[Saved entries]
....................

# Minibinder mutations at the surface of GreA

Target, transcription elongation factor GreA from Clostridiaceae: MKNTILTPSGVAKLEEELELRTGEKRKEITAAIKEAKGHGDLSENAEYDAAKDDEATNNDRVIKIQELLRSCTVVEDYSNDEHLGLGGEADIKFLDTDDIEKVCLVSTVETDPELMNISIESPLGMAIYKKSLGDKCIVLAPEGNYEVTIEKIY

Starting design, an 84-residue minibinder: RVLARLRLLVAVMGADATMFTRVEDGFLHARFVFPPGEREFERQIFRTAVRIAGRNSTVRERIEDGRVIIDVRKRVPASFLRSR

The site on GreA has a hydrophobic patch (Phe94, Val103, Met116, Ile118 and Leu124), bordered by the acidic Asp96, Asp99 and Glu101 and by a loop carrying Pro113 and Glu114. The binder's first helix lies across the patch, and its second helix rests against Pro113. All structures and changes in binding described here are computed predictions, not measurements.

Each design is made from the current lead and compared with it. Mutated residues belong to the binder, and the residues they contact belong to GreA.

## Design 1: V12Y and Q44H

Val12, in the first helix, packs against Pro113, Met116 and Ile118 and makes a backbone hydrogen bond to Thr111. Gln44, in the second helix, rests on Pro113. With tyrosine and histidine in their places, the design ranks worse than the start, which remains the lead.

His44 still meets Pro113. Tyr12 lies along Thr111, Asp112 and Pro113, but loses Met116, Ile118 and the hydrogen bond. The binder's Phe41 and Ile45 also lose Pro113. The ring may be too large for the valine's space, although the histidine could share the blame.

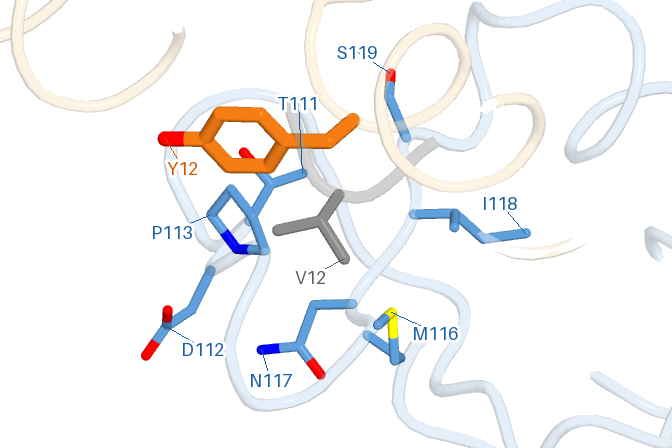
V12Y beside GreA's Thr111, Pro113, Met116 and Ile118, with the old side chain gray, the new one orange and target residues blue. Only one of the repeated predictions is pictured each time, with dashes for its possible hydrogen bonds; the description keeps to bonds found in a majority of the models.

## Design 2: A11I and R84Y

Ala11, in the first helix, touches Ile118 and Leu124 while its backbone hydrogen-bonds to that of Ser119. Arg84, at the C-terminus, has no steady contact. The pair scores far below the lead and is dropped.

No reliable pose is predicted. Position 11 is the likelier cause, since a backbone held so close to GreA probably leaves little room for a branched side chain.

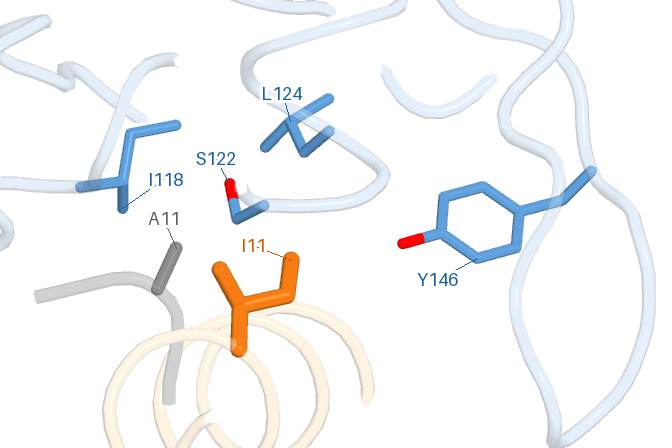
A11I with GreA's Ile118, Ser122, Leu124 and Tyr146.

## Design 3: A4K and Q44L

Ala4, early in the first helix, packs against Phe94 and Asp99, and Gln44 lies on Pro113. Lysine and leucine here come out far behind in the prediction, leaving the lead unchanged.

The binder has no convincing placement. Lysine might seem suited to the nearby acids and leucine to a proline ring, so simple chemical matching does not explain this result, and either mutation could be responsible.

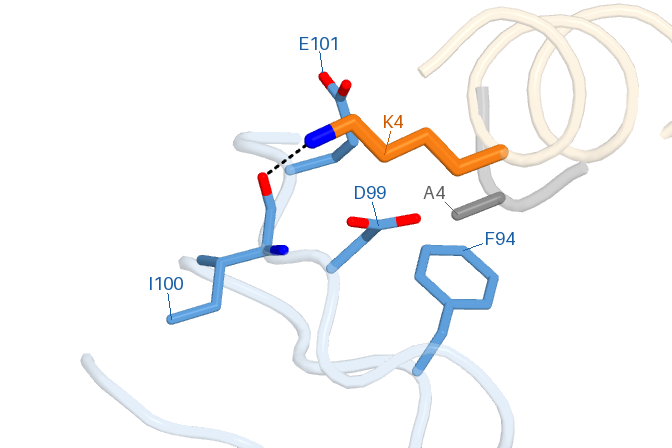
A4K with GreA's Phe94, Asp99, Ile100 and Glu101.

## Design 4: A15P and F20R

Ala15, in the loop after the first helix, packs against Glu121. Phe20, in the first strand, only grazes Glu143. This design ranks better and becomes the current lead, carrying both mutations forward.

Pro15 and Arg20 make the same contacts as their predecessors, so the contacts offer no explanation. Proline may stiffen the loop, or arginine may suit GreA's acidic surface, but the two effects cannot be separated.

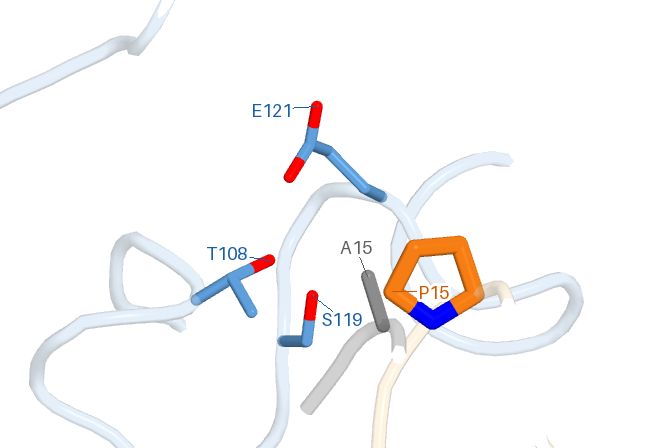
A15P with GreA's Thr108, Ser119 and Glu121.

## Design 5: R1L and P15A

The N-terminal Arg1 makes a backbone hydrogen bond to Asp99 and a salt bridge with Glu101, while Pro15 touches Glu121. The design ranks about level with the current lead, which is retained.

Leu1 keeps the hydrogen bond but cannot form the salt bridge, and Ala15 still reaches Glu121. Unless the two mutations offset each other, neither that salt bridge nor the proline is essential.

....................

Exercise: After counting the lines of the records above that hold the word "acidic", give the total and nothing else.

Exercise response: 2